1, Side Cool

誰も何もしてこなかったということは、本当にただの実験をするためだけのつもりなんだろうか…。
不自然なまま、地下道を通らされて、地上の出口から研究所の敷地に出る。
そのまま、高い金網のフェンスの扉を開けられて、外に出された。

…監視がいなくなっても、ため息ついた俺を見て、まだ引き攣ってるのを見ると、忘れてると思うしかなかった…。
「…送るよ。」
「…え?」
「…道知らないだろ。」
「……。」
さすがに、言ったことに対してはそうだと分かってはいるらしい。ただそれでもまだ、怯えてるような感じが抜けない。

あの階段まで歩く間も、何も言わずに後ろをついてきた。
…あの流れで知らない男が一緒にいるんだから当然といえば当然かもしれない。何があったのかも覚えてない可能性すらある。

そこで俺が考えたのは…。
距離を置くこと。今まで通り一緒にはいられないかもしれないと思ったこと。
ここまでついてくるのは、俺を信用しているからなんてものじゃないし、きっとあの薬を全部飲んだあとで、俺のことを完全に忘れていて、怯えている…。

だから敢えて、帰すときは、もう着いては来るなと言った。
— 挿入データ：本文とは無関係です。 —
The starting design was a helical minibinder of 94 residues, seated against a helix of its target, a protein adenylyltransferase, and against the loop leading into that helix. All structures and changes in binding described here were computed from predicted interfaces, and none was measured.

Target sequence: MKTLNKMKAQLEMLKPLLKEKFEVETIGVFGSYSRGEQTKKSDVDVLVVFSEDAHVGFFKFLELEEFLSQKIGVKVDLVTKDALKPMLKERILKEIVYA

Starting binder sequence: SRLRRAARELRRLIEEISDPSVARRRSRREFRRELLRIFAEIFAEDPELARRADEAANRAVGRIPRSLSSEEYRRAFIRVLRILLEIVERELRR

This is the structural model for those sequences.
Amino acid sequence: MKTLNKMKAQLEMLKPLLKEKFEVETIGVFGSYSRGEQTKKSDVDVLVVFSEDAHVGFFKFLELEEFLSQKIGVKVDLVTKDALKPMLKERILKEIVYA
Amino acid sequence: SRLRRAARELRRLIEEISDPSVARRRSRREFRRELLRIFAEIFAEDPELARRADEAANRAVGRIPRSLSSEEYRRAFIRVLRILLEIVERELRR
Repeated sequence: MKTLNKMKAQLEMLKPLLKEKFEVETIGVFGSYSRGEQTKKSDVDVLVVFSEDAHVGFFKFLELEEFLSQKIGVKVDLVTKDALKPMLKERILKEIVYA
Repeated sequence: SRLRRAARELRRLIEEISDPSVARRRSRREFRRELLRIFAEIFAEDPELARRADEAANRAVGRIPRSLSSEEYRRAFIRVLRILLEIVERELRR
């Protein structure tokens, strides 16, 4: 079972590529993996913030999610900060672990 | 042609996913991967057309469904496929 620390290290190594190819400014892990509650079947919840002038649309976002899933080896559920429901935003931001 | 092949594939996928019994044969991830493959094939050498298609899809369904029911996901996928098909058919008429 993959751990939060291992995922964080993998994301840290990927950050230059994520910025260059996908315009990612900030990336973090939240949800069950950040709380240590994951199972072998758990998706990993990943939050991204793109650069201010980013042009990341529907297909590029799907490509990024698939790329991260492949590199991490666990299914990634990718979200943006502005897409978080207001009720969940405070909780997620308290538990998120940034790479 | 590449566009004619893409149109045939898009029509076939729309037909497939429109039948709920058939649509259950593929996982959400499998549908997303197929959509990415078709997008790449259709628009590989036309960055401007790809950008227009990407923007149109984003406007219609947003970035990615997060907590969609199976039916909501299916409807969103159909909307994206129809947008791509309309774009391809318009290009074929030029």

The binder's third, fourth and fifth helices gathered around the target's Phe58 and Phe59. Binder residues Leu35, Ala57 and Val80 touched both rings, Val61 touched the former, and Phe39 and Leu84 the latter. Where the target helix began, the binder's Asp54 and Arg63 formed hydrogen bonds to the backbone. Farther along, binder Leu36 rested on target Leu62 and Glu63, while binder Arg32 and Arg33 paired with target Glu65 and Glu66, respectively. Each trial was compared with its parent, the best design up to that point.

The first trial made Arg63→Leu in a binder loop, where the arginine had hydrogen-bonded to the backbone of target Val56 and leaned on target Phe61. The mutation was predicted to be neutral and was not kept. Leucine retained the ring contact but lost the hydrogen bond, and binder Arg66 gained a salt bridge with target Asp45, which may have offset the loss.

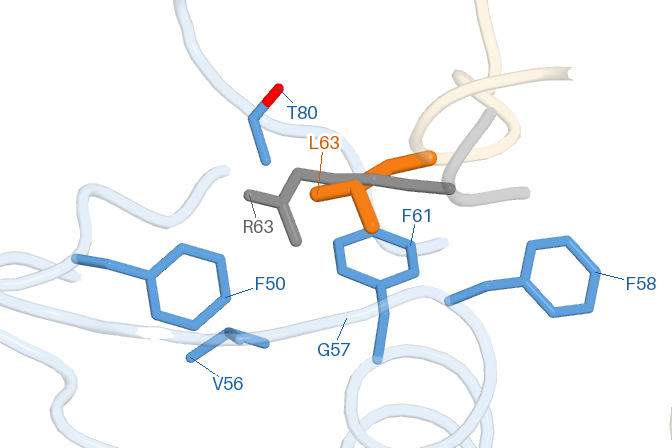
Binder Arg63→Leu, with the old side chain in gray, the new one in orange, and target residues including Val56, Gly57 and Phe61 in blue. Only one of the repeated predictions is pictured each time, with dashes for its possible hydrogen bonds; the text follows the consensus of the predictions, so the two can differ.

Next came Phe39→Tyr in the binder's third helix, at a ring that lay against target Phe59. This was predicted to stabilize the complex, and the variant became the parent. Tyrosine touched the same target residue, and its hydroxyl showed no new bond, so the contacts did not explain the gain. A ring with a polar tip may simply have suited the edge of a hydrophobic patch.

思い出させるようなこともしなかった。
思い出したければあの二人にでも聞いてるだろうから…。


……その時はそう思ってたのに。

「…思い出そうとしてたのかな…。」
俺は何やってんだ…。
「一人でいなくなっちゃうなんてね…。」
あんまり結蓮がうるさいから様子を見に来たら、いなくなってた…。

一人で歩いたら危ないって言い聞かせたのも、もう半分忘れてるってことなんだろう。
記憶の齟齬に絶えられなくなったのか…。
もしかしたら、俺のことは忘れても、いた場所は覚えてて、そこに行こうとしていたのか…。
もしそうだとしたら、行きそうな場所を調べれば見つかりそうではある。

ただ…時間。
狂った人間の活動には時間はそこまで関係ないとは言えど、もう暗くなる…。出た先でどういう目に合ってるかはわからなかった。

そして、あの噂にあった、副作用の話。
精神的に不安定に…。
いなくなったのは、もしかするとそれが原因だったのかもしれない。
じゃあ尚更、一人にしておくべきじゃなかったと思う。

……そういうときにいつも縋っていた存在の記憶を無くしているのだから……。


夜のゲーセンを回る。
知っているところは全部回るつもりで。
それらしい人影が紛れてないかを、行かなそうなところ以外の全部のエリアで確かめて回った…。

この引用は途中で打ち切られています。